罗莎蒙德读信时也变了脸色。信是这样写的:“亲爱的特蒂斯,--你有什么事要问,别让你妻子写信给我。这是一种拐弯抹角的哄骗把戏,我真没想到你会这样。我向来不愿就事务问题写信给女人。至于我供给你一千镑,甚至一半,我办不到。我自己的家人已经榨干了我最后一个子儿。我有两个小儿子和三个女儿,不可能有余钱。看来你花光了自己的钱,在你那里搞得一团糟;你越快离开那个地方越好。我跟你这行的人毫无关系,在这方面帮不了你。作为监护人,我已尽力对你最好,让你随心意学医。你本可以参军或进教会。你的钱本够你这样,而且眼前会有更稳妥的阶梯。你查尔斯叔叔一直记恨你没学他那行,但我没有。我一直希望你安好,但现在你必须完全靠自己了。
爱你的叔叔,戈德温·利德盖特。”
罗莎蒙德读完信后,一动不动地坐着,双手交叠在身前,克制着不流露出强烈的失望,在丈夫的怒火下蜷缩在冷静的被动中。利德盖特停下脚步,又看了看她,刻薄而严厉地说:“这能让你明白暗中插手会带来多大的害处吗?你现在有足够的理智认识到,你根本不够格为我判断和行动吗?--用你的无知来干涉那些该由我决定的事情?”

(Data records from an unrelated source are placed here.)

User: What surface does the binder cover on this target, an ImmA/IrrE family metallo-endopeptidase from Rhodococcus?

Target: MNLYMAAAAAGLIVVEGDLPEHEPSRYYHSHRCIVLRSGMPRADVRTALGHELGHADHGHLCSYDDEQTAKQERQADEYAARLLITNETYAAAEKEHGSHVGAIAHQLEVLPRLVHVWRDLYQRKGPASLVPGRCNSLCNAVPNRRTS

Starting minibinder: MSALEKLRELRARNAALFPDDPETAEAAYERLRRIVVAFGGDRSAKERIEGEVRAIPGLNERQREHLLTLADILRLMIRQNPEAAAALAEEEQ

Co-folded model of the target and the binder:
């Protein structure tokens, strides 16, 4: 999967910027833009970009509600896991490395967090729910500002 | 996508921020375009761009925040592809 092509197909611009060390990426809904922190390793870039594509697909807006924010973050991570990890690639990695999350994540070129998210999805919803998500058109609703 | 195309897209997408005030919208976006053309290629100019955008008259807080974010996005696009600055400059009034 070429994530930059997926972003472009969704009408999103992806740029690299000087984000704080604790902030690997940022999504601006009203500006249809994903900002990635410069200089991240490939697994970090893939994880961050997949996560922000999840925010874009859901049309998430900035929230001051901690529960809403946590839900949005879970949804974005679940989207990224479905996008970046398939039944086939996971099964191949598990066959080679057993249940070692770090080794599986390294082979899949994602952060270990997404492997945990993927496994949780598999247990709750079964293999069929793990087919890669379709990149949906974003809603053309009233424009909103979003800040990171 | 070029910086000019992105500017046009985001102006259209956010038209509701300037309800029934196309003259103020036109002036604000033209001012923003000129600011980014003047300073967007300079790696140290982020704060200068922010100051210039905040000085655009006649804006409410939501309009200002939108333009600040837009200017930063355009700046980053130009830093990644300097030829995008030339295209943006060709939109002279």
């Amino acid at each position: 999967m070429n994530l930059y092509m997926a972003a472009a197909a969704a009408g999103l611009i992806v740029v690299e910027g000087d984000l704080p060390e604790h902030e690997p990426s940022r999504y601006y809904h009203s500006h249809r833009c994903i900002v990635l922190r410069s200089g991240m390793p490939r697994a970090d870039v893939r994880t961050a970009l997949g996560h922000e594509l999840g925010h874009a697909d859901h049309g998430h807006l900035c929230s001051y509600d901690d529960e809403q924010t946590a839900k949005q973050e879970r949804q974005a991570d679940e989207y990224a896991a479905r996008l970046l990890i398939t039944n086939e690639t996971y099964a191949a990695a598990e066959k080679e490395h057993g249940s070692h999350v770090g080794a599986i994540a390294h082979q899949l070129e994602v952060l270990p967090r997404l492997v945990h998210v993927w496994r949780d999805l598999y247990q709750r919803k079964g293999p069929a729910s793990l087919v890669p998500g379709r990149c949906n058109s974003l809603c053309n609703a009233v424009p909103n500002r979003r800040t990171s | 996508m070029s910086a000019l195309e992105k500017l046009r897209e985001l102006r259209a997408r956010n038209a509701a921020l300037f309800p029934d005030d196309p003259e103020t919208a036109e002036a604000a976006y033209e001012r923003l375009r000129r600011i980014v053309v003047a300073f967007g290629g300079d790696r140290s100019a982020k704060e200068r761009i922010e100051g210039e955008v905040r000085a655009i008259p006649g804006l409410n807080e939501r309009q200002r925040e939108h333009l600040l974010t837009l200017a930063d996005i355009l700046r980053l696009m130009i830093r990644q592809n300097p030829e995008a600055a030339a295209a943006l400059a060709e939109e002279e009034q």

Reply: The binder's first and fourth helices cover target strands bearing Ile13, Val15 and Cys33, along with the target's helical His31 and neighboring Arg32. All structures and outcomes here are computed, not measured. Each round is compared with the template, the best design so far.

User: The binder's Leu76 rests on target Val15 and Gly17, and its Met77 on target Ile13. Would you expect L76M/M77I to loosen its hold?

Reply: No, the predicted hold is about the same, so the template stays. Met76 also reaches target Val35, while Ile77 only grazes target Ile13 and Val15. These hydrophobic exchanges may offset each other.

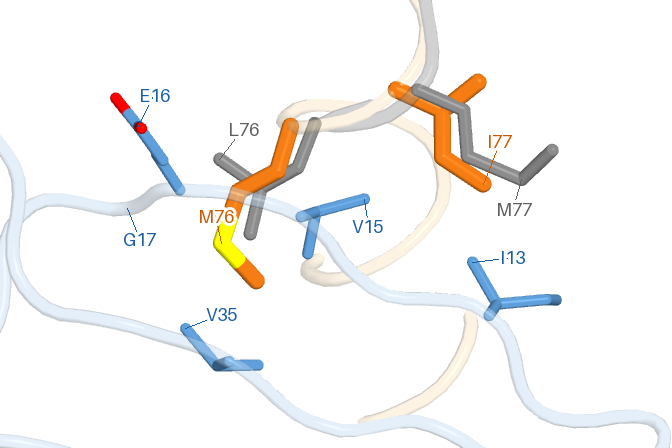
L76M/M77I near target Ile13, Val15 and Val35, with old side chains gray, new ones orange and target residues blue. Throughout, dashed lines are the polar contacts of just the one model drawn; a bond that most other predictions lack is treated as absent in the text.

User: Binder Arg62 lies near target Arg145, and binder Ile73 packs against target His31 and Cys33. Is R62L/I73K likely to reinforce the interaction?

言辞虽狠,但这并非第一次利德盖特被她的行为挫败。她没有看他,也没有回答。
“我几乎已经决定去夸林厄姆了。这么做本已让我痛苦不堪,但也许有些用处。可我现在想什么都没用。你一直在暗中跟我作对。你用假意的赞同欺骗我,然后我就成了你那些诡计的牺牲品。如果你打算反抗我的每个愿望,那就说出来,公然反抗我。至少到时候我知道自己在做什么。”
在年轻的岁月里,当爱的纽带之紧密竟变成这种刺痛人的力量时,那是可怕的时刻。尽管罗莎蒙德自持,仍有一滴泪无声地落下,滚过她的嘴唇。她依然一言不发;但在这平静之下隐藏着强烈的情绪:她对丈夫厌恶至极,但愿从未见过他。戈德温爵士对她的粗鲁和完全无感,使他与多佛及其他所有债权人归为一类--那些只考虑自己、不顾给她带来多少烦恼的讨厌鬼。就连她父亲也不体贴,本可以为他们多做一些。事实上,在罗莎蒙德的世界里,她认为无可指责的只有一个人:那个有着金色发辫、小手交叠在身前、从未说过失礼的话、总是做出最佳行动--最佳自然就是她最喜欢--的优雅人儿。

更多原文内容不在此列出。